- [Record extracts]:
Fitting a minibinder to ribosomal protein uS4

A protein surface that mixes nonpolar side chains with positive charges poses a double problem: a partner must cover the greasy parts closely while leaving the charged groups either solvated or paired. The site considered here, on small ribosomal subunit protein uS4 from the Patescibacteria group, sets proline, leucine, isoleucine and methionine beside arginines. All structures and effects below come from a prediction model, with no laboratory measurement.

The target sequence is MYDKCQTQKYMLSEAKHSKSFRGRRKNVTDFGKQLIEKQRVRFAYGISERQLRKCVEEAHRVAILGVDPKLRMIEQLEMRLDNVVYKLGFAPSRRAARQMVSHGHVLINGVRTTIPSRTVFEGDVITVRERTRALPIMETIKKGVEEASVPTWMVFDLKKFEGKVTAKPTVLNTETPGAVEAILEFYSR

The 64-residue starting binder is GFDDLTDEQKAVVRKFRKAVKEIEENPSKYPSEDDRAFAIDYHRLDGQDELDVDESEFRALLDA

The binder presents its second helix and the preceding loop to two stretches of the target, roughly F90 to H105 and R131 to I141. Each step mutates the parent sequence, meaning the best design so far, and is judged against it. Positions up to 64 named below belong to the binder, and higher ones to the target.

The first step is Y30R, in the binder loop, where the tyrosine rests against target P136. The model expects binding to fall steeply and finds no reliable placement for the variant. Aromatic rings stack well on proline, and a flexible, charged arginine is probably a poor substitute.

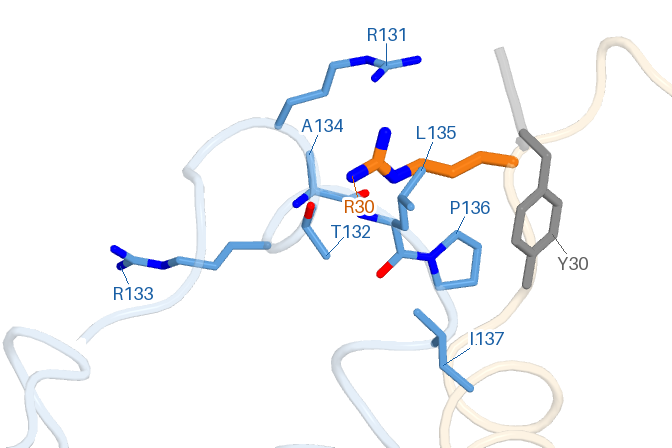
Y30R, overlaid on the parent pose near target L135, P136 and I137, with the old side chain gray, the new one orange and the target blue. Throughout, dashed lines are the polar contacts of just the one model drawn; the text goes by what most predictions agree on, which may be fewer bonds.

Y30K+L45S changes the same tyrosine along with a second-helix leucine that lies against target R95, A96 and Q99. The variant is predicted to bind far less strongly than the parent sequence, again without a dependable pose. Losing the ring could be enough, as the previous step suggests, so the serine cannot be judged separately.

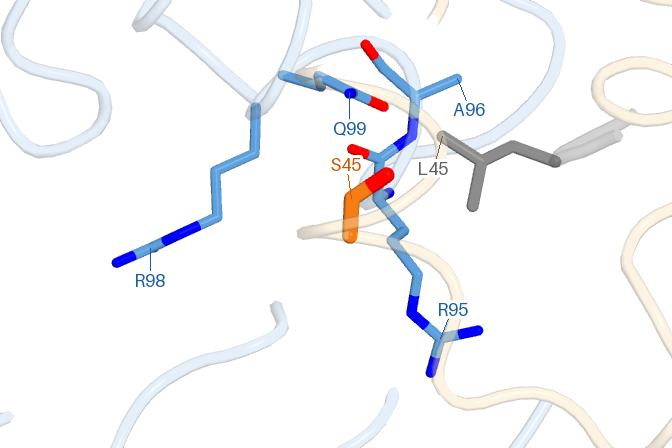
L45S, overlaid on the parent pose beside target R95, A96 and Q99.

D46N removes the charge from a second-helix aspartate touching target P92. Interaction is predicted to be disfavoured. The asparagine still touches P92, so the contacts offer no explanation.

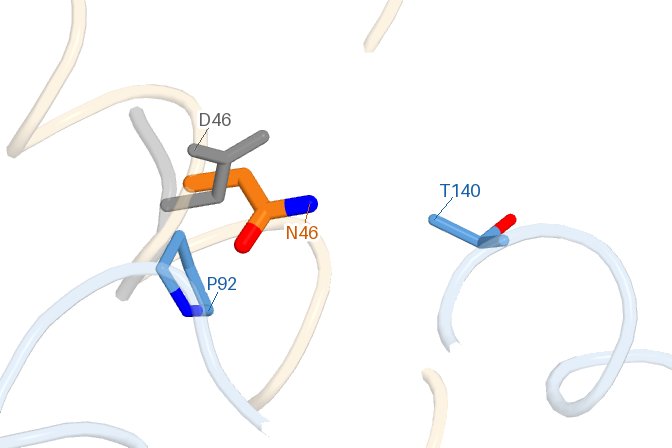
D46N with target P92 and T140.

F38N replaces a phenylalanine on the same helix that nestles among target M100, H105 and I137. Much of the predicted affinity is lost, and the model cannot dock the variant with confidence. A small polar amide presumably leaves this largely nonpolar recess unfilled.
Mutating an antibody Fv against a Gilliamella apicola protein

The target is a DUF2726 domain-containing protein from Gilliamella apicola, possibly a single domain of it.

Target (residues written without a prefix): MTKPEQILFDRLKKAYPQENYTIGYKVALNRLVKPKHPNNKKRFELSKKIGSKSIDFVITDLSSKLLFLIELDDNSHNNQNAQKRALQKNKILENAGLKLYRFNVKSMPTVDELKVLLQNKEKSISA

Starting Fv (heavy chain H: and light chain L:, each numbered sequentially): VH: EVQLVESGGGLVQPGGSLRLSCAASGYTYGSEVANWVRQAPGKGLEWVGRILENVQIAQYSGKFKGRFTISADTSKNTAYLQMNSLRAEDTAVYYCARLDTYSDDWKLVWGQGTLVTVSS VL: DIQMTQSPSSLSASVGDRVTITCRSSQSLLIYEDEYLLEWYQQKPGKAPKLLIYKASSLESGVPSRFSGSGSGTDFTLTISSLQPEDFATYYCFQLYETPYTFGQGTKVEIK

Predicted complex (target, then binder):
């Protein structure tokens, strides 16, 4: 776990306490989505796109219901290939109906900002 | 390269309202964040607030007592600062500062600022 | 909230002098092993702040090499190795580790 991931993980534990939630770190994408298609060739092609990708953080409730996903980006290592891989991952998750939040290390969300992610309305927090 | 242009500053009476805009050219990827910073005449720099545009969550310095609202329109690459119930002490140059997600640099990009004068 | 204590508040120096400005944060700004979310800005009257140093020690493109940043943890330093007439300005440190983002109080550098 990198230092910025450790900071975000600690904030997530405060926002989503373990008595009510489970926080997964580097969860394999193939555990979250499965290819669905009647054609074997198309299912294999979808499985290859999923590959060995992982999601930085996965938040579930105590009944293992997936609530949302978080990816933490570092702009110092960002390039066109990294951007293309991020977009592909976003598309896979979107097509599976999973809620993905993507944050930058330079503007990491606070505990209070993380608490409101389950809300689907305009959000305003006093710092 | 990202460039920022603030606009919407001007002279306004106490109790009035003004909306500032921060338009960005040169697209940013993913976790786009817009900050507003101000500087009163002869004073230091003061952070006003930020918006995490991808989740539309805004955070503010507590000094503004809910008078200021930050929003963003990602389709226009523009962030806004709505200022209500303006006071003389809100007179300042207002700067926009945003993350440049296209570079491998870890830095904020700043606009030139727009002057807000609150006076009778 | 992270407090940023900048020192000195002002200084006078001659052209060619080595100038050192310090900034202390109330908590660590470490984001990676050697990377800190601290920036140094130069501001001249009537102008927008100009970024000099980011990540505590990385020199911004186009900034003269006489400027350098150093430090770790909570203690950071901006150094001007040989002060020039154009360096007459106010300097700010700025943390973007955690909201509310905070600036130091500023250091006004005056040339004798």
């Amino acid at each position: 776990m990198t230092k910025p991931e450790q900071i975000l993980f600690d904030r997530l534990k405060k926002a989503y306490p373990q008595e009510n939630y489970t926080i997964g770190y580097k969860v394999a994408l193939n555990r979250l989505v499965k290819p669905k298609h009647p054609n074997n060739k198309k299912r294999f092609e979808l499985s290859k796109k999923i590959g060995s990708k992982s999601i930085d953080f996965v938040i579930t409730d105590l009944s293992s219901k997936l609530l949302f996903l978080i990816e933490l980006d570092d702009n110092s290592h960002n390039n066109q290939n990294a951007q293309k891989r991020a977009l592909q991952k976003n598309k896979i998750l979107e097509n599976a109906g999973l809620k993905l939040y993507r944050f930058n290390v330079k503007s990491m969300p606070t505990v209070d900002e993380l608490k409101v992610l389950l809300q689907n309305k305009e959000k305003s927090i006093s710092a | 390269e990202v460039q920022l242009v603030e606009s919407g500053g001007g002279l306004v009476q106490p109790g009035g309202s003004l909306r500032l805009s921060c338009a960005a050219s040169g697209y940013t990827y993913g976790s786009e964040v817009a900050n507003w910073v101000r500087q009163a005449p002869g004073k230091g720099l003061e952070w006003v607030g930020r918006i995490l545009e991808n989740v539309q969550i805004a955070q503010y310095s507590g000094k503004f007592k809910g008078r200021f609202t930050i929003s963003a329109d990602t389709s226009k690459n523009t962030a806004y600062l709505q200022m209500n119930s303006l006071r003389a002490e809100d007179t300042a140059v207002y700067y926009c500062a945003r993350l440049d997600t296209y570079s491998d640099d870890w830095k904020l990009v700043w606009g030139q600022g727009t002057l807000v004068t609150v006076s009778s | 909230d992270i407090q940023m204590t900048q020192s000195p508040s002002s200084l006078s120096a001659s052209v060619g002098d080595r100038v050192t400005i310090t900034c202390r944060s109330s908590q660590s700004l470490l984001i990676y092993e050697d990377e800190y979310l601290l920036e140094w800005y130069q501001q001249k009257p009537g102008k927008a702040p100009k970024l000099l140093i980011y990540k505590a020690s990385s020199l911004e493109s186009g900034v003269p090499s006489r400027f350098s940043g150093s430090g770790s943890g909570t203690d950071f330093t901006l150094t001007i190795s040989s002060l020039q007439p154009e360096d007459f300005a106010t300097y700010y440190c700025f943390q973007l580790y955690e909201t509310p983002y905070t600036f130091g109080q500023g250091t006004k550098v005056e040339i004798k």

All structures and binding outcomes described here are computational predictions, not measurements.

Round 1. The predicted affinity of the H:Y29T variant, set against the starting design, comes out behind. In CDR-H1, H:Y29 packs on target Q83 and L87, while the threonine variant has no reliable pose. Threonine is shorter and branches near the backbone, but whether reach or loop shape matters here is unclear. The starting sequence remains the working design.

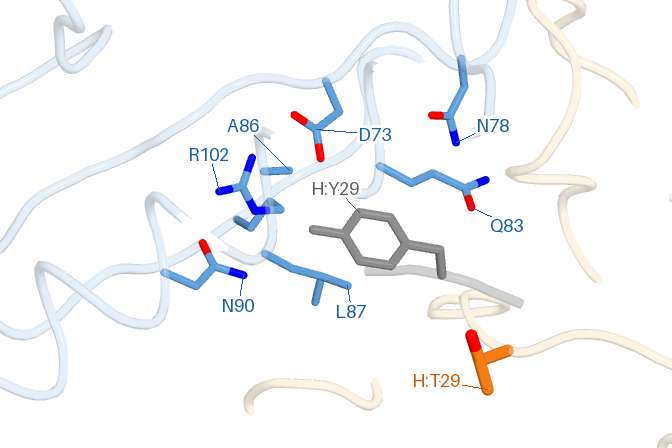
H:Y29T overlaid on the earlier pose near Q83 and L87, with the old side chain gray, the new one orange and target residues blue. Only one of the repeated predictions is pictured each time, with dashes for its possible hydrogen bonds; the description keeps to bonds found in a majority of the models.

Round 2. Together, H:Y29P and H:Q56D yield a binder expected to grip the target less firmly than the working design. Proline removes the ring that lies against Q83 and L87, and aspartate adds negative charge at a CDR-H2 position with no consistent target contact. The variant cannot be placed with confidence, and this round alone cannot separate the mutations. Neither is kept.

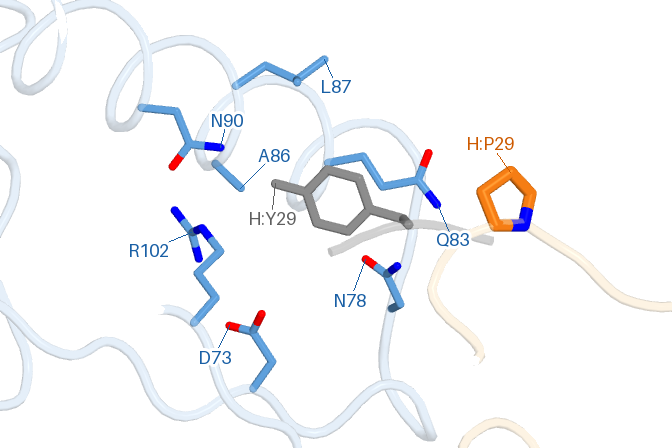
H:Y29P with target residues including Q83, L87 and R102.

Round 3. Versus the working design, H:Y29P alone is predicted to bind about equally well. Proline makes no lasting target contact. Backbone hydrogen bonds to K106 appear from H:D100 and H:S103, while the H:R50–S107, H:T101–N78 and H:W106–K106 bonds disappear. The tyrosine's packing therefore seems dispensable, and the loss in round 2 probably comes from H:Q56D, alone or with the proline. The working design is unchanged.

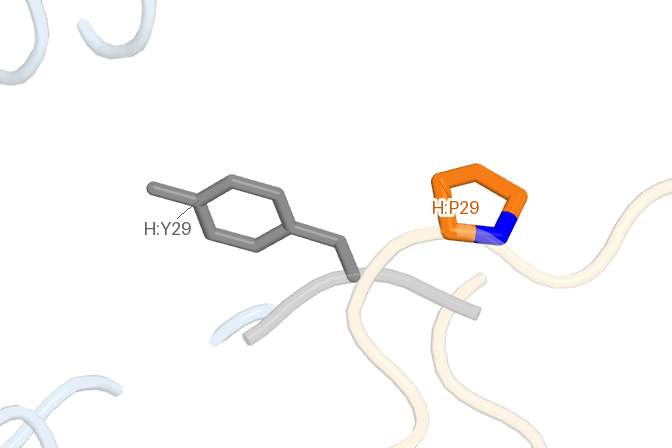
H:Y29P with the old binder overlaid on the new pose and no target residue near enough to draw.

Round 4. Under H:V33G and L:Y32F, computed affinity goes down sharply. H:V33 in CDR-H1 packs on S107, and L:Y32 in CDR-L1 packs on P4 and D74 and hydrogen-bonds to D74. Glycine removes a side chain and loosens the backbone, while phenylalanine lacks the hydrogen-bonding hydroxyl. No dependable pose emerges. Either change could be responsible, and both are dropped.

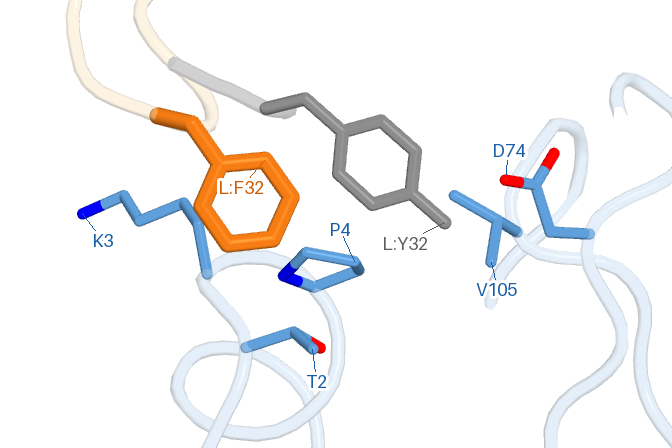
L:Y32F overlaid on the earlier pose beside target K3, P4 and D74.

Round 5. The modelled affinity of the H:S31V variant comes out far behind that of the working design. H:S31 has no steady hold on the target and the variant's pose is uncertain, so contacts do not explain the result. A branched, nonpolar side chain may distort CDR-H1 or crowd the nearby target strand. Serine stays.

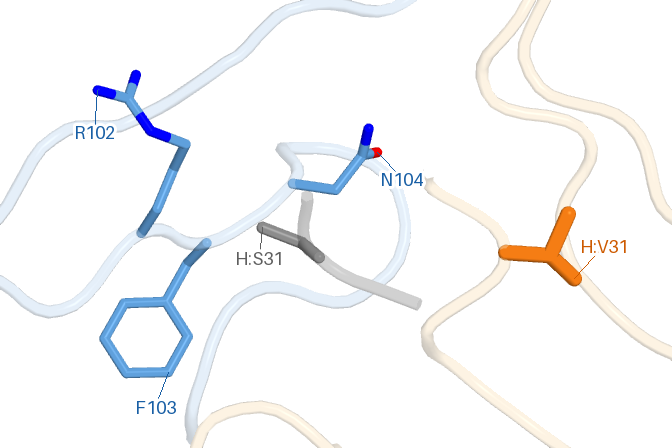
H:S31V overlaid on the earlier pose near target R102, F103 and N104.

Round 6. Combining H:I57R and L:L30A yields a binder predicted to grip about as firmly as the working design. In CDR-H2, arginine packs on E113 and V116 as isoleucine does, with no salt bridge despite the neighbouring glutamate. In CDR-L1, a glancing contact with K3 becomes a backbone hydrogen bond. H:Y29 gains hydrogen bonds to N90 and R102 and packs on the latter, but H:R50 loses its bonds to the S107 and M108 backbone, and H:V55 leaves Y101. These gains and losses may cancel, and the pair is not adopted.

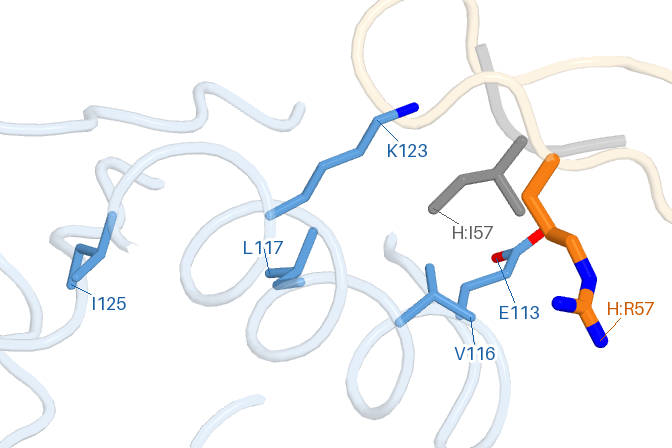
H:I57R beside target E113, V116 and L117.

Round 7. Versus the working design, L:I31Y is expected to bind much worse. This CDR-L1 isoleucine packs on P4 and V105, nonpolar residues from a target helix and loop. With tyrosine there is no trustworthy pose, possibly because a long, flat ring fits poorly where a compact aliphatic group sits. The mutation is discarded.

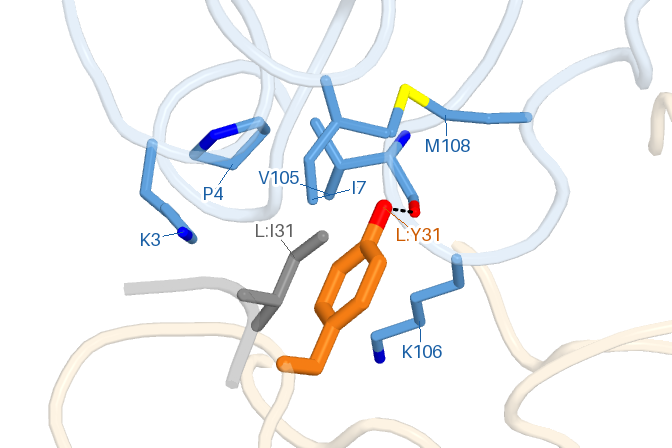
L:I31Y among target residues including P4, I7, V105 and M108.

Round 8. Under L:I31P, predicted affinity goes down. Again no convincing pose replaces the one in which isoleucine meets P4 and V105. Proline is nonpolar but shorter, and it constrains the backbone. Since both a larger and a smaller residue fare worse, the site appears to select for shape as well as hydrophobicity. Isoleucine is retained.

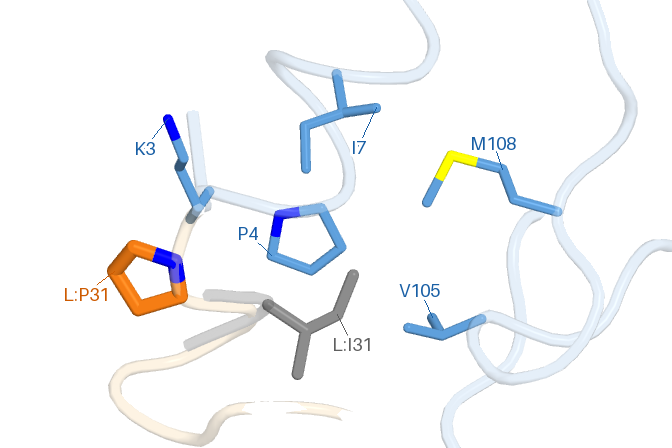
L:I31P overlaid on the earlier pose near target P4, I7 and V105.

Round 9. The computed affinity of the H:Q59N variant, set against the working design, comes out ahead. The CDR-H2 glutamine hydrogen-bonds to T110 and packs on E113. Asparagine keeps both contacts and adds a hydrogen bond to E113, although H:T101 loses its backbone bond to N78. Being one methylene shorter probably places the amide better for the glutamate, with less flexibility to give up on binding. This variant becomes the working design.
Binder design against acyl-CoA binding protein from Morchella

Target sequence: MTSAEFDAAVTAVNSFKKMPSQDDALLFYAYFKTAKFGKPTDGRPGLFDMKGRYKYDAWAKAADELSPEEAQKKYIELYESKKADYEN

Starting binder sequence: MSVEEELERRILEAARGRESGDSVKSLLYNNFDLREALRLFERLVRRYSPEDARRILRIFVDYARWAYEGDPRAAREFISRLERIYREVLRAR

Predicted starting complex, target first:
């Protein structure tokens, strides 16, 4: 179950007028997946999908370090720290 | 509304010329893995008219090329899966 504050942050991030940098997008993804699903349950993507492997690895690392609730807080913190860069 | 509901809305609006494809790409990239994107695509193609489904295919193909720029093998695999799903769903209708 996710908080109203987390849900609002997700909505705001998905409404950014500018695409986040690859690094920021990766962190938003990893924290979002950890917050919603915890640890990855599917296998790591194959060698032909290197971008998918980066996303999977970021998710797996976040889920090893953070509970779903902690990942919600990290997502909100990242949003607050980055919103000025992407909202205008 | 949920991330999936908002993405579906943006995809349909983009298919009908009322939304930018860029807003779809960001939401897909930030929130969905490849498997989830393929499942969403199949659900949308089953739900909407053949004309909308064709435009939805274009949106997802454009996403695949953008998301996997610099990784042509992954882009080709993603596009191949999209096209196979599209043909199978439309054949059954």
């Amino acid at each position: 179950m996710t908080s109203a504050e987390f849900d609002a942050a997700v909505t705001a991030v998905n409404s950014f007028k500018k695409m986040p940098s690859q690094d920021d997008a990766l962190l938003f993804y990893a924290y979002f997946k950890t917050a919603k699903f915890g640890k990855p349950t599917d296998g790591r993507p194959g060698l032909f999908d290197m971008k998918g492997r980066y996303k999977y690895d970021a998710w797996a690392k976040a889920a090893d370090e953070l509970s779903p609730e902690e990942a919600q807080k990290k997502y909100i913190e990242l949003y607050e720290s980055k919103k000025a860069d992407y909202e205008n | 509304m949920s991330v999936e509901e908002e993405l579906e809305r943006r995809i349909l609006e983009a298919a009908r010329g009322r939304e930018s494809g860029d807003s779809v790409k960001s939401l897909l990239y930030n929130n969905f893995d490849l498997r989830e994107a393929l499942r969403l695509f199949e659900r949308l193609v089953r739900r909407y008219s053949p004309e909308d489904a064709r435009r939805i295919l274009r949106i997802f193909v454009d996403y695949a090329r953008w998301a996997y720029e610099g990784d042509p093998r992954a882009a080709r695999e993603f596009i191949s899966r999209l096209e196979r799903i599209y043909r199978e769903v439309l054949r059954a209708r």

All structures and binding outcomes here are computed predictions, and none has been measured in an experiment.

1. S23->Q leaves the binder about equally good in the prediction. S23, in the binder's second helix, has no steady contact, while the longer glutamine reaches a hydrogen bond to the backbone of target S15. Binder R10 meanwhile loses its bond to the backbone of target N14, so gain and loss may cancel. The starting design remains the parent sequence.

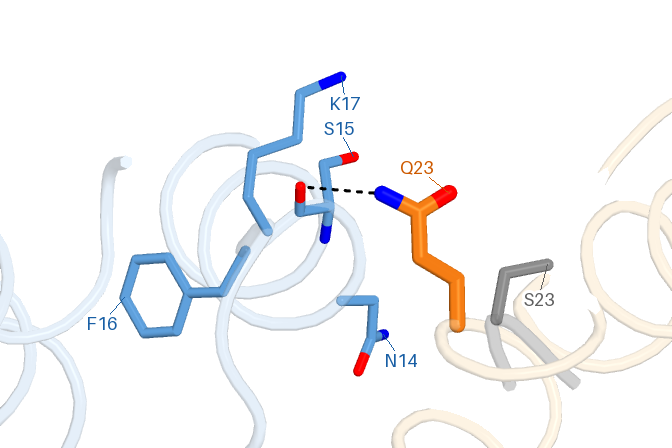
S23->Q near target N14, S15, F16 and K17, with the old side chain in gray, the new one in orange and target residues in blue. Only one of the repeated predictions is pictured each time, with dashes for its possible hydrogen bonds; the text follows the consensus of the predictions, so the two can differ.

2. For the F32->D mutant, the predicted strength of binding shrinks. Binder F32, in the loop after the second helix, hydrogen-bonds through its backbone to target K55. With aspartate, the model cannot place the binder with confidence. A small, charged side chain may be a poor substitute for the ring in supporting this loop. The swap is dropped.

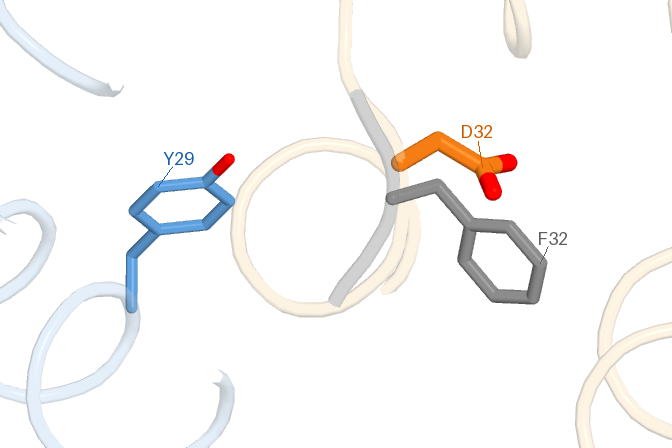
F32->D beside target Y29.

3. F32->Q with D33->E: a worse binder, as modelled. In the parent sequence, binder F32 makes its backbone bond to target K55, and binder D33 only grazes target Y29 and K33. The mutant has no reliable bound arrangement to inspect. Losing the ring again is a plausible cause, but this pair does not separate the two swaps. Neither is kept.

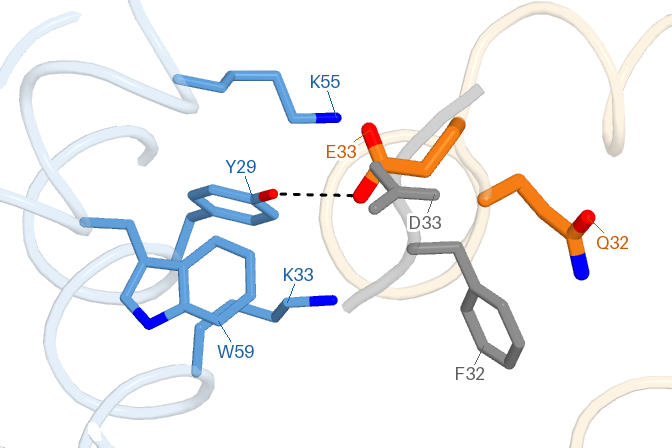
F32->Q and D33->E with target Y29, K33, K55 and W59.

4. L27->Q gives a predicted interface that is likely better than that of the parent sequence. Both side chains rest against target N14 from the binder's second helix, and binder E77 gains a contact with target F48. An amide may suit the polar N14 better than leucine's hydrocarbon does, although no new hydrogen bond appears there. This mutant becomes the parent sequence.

- [Exercise directions]: Considering only lines of the records that hold the string "worse", state how many there are and nothing else.

- [Exercise answer]: 3